Daniel Siemens
Newcastle University, United Kingdom
E-Mail: Daniel.Siemens [at] newcastle.ac.uk
(Foto: Kathrin Kronast)
Projekt
Hinter der Weltbühne: Hermann Budzislawski, ein deutscher Jude im zwanzigsten Jahrhundert
Das Forschungsprojekt, das in eine Buchpublikation mit dem Aufbau-Verlag in 2022 münden wird, erforscht den ungewöhnlichen Lebensweg des heute vergessenen deutsch-jüdischen Intellektuellen Hermann Budzislawski (1901-1978). Er wurde vor allem als Herausgeber und bald auch Eigentümer der Neuen Weltbühne bekannt. Der geplante Buchtitel (Hinter der Weltbühne) ist bewusst doppeldeutig. Er bezieht sich einerseits auf das Leben Budzislawskis, das jener seit den 1930er Jahren und bis an sein Lebensende eng an das Schicksal „seiner“ Zeitschrift knüpfte. Die Reihe seiner berühmten Vorgänger – Siegfried Jacobson, Kurt Tucholsky und Carl von Ossietzky – suchte er um seinen eigenen Namen zu verlängern. Andererseits ist er auch wörtlich zu verstehen, denn die zu erzählende Geschichte ist tatsächlich eine von transnationaler Bedeutung, aber eben „hinter der Weltbühne“. Budzislawski war in den 1930er und 1940er Jahren einer der wichtigsten Knotenpunkte im Netz der antifaschistischen Linksintellektuellen in Europa und den USA. Er engagiere sich in der Nobelpreiskampagne für Carl von Ossietzky, arbeitete im Exil eng mit Heinrich Mann zusammen, recherchierte und schrieb einige Jahre als enger Vertrauter der US-amerikanischen Star-Journalistin Dorothy Thompson und probte nach Ende des Zweiten Weltkriegs mit Bert Brecht dessen Auftritt vor der „Kommission für unamerikanische Umtriebe“. Noch später, in der DDR, prägte er in den 1950er und 1960er Jahre eine ganze Generation „sozialistischer Journalisten“ und machte auch auf internationaler politischer Bühne für die DDR eine gute Figur.
Dass Budzislawski trotz dieses aufregenden Lebens heute vergessen ist, liegt unter anderem daran, dass sich nach der Wiedervereinigung Deutschlands im Jahr 1990 niemand mehr fand, der sich für ein „ehrendes Andenken“ des 1978 verstorbenen und zuvor vielfach ausgezeichneten politischen Professors und Publizisten eingesetzt hätte.
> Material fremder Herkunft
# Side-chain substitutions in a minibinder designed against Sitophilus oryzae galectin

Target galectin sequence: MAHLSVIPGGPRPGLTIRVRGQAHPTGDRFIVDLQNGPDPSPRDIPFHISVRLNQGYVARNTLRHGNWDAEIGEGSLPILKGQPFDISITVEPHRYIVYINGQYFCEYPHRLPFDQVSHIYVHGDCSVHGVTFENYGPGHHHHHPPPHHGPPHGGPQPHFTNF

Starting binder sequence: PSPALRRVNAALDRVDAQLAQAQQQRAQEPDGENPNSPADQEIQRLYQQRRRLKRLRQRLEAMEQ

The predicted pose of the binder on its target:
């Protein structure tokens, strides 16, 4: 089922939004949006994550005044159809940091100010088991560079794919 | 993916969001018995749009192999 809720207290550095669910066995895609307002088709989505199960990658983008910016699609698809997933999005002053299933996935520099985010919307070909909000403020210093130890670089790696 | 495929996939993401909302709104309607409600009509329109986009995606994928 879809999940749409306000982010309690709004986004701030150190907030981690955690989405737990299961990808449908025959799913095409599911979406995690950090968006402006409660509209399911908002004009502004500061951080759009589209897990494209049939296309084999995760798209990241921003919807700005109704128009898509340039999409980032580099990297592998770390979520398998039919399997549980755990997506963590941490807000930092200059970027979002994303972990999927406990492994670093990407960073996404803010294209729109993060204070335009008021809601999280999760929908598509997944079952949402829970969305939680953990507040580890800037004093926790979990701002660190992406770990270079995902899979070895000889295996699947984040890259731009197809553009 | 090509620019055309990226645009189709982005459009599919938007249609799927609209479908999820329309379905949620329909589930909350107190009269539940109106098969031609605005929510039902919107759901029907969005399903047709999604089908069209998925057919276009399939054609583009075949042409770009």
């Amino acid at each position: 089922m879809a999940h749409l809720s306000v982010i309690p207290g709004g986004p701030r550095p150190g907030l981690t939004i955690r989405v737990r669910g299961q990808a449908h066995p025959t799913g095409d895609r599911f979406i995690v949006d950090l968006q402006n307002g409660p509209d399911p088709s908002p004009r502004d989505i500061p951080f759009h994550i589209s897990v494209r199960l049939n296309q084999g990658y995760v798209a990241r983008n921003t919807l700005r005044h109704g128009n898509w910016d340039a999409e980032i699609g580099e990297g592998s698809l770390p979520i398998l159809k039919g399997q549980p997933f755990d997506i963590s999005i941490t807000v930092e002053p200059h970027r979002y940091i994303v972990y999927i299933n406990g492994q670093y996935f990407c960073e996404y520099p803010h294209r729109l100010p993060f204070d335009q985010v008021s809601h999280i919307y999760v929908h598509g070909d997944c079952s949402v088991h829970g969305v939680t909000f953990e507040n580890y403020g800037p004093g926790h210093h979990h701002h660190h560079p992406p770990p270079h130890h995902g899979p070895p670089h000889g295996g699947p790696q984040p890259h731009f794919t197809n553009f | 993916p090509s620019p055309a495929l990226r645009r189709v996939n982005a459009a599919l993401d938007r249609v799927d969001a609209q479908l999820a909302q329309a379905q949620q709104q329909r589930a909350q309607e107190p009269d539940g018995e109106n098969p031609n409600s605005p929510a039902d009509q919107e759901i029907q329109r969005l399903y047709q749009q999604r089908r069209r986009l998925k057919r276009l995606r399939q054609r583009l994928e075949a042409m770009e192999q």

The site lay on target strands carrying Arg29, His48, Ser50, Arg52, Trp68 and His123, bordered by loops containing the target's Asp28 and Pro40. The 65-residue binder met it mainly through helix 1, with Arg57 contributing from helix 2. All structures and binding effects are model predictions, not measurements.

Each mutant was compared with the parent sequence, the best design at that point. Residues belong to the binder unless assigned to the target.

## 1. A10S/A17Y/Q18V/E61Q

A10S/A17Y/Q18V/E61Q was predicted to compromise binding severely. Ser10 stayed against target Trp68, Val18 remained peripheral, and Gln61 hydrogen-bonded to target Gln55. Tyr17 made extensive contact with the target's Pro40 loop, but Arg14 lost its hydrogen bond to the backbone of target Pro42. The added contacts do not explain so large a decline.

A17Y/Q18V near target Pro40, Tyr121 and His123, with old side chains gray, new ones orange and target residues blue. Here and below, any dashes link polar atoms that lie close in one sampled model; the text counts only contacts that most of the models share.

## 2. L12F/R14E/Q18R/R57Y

Die Weltbühne, im Jahr der Wiedervereinigung noch einmal mit einer Millionen-Geldspritze der inzwischen in PDS umbenannten ehemaligen Staatspartei vor dem Konkurs gerettet, wurde 1993 eingestellt, als sich – wie bereits in der Geschichte der Zeitschrift mehrfach zuvor – eine neuerliche Auseinandersetzung um Eigentumsrechte abzeichnete. Ein familiärer Streit um das publizistische wie materielle Erbe Budzislawskis, wie ihn das folgende Buch ebenfalls im Detail nachzeichnet, führte außerdem dazu, dass dessen substanzielle persönlicher Nachlass lange Zeit im Privatbesitz der Nachfahren blieb und damit Journalisten und Wissenschaftler nicht oder nur punktuell zugänglich war. Gleiches gilt für das ehemalige Redaktionsarchiv der Neuen Weltbühne. Heute ist beides, von einigen weiterhin in Moskau lagernden Restbeständen abgesehen, nicht nur in der „Datenbank geschützter Kulturgüter“ der Bundesrepublik Deutschland verzeichnet, sondern auch tatsächlich Teil ihres Kulturbesitzes und kann in der Berliner Akademie der Künste eingesehen werden. Das geplante Buch wird maßgeblich, aber keinesfalls ausschließlich auf dieser Überlieferung sowie auf weiteren, zum Teil erstmals eingesehener Archivbestände in Deutschland, Frankreich und den USA basieren, lässt aber auch noch lebende Familienangehörige und Zeitzeugen zu Wort kommen.
Während seines Gastaufenthalts am ZZF arbeitet Professor Siemens an seinem Forschungsprojekt in der Abteilung III "Medien- und Informationsgesellschaft".